Senior Software Development Engineer, SPB Advertiser Guidance

Amazon

Amazon

Software Engineering
Palo Alto, CA, USA
Posted on Oct 11, 2025

Description

We are looking for a Senior Software Development Engineer who will own the infrastructure, platform, and production systems that underpin our agentic advertiser guidance framework. In this role, you will lead the design, build, and scaling of core services such as tool orchestration, agent execution engine, evaluation pipelines, model serving/tuning infrastructure, and monitoring systems. You will work closely with applied scientists and engineers to translate prototype agent capabilities into robust, scalable production systems. You will need to rapidly learn and apply new techniques in agent deployment, model tuning, reinforcement learning infrastructure, multi-step reasoning orchestration, and system optimization. You will build APIs, pipelines, and frameworks that allow agents to reason, plan, and act reliably at scale, ensuring low latency, high throughput, resilience, fault tolerance, versioning, and safety guardrails. A critical aspect of this role is being customer-obsessed: you will work backwards from advertiser needs to ensure that infrastructure decisions enable real customer-facing experiences. You will also partner with cross-functional teams—science, product, operations—to continuously iterate the agentic architecture, evaluation metrics, and tuning loops. This is a high-impact role where you balance deep technical craftsmanship with product sensibility, setting standards, influencing architecture, and owning end-to-end delivery of agentic capabilities.

Key job responsibilities
- Lead engineering strategy and roadmap for Sponsored Products Agentic Advertiser Guidance
- Design and implement scalable architecture to host agent orchestration, tool invocation, state management, and feedback loops.
- Build scalable, reusable data and tool registry
- Construct evaluation pipelines (offline and online) to assess agent reasoning quality, performance metrics, safety constraints, and KPI impact.
- Integrate and manage tuning pipelines (e.g. hyperparameter tuning, RL fine-tuning, preference optimization), and provide abstraction layers for scientists to plug in models.
- Implement observability, logging, metrics, alerting, tracing, and drift detection for agent behaviors and model performance.
- Ensure resilience, fault isolation, auto-scaling, batching, caching, resource allocation, concurrency control, and SLA compliance.
- Rapidly prototype and evaluate new system designs or algorithmic patterns (e.g. streaming inference, memory caching, chaining of reasoning modules, tool embeddings).
- Collaborate in design reviews, code reviews, system design, and cross-team architecture alignment.

About the team
The Sponsored Products and Brands team at Amazon Ads is re-imagining the advertising landscape through the latest generative AI technologies, revolutionizing how millions of customers discover products and engage with brands across Amazon.com and beyond. We are at the forefront of re-inventing advertising experiences, bridging human creativity with artificial intelligence to transform every aspect of the advertising lifecycle from ad creation and optimization to performance analysis and customer insights.
We are a passionate group of innovators dedicated to developing responsible and intelligent AI technologies that balance the needs of advertisers, enhance the shopping experience, and strengthen the marketplace. If you're energized by solving complex challenges and pushing the boundaries of what's possible with AI, join us in shaping the future of advertising.
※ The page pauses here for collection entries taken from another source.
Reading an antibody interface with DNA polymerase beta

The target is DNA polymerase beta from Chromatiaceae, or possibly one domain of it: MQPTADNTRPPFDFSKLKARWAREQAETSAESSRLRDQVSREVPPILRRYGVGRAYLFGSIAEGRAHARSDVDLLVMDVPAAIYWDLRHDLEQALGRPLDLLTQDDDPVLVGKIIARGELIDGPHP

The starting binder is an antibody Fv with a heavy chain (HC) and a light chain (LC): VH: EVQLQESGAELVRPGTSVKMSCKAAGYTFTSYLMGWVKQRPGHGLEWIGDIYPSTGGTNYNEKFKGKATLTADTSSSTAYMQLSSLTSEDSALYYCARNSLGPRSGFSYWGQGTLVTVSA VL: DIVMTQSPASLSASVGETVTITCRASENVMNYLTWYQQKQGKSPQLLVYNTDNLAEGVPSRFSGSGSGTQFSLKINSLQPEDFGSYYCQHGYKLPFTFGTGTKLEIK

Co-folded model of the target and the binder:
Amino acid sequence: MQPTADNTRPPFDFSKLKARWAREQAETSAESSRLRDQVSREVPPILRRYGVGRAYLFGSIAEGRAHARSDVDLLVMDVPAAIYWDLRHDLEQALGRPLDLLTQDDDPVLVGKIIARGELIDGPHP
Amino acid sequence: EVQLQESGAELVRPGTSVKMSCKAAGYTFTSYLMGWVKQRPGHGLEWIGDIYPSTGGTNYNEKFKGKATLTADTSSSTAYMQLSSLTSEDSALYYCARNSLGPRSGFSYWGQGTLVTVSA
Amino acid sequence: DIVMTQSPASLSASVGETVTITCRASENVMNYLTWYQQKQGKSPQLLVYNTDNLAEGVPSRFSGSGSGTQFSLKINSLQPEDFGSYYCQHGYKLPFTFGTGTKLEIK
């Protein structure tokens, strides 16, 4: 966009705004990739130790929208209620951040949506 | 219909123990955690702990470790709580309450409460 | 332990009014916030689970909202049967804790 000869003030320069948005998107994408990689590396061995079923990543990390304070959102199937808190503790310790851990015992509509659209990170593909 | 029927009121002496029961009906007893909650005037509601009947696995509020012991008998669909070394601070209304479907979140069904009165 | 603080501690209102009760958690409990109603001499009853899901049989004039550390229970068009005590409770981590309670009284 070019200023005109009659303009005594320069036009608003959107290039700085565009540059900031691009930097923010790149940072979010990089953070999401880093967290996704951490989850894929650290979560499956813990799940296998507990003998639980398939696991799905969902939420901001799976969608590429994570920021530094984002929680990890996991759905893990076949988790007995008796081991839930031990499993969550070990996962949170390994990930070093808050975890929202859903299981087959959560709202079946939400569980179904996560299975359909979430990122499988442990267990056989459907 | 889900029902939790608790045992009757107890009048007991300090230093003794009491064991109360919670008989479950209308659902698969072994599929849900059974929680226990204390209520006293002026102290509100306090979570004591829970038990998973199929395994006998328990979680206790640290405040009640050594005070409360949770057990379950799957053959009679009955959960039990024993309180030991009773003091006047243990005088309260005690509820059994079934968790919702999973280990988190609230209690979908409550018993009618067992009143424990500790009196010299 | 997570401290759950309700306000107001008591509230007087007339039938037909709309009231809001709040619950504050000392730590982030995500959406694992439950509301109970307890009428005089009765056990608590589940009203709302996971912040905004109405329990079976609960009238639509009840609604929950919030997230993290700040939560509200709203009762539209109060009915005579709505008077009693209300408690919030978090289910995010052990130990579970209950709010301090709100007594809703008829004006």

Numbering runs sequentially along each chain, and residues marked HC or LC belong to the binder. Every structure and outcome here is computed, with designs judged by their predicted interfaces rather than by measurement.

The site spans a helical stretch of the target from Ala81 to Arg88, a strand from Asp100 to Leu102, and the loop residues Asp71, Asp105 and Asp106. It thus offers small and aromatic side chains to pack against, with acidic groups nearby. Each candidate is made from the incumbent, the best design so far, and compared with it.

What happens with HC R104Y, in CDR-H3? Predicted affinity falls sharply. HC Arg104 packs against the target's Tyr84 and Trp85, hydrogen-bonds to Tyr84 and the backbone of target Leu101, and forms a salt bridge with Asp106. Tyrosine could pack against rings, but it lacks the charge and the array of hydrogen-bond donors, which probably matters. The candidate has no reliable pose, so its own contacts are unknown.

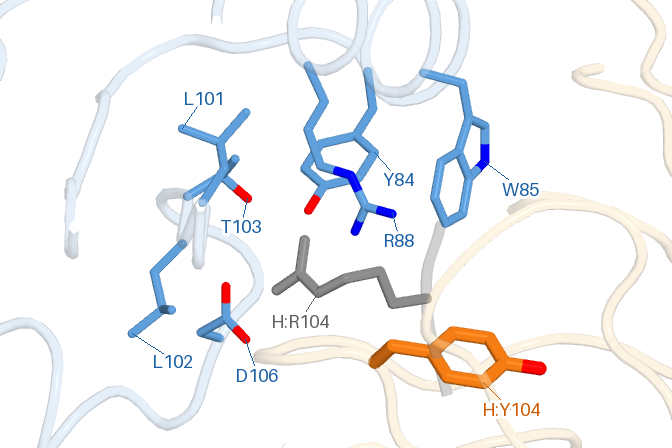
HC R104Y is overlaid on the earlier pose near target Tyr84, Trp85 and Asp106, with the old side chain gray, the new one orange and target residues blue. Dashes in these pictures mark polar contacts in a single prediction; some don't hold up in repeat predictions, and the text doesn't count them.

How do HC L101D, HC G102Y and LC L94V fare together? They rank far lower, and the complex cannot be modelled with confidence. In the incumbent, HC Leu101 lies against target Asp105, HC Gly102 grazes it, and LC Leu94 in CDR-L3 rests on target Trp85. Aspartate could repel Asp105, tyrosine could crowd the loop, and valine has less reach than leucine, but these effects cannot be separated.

The Advertiser Guidance team within Sponsored Products and Brands is focused on guiding and supporting 1.6MM advertisers to meet their advertising needs of creating and managing ad campaigns. At this scale, the complexity of diverse advertiser goals, campaign types, and market dynamics creates both a massive technical challenge and a transformative opportunity: even small improvements in guidance systems can have outsized impact on advertiser success and Amazon’s retail ecosystem.

Our vision is to build a highly personalized, context-aware agentic advertiser guidance system that leverages LLMs together with tools such as auction simulations, ML models, and optimization algorithms. This agentic framework, will operate across both chat and non-chat experiences in the ad console, scaling to natural language queries as well as proactively delivering guidance based on deep understanding of the advertiser. To execute this vision, we collaborate closely with stakeholders across Ad Console, Sales, and Marketing to identify opportunities—from high-level product guidance down to granular keyword recommendations—and deliver them through a tailored, personalized experience. Our work is grounded in state-of-the-art agent architectures, tool integration, reasoning frameworks, and model customization approaches (including tuning, MCP, and preference optimization), ensuring our systems are both scalable and adaptive.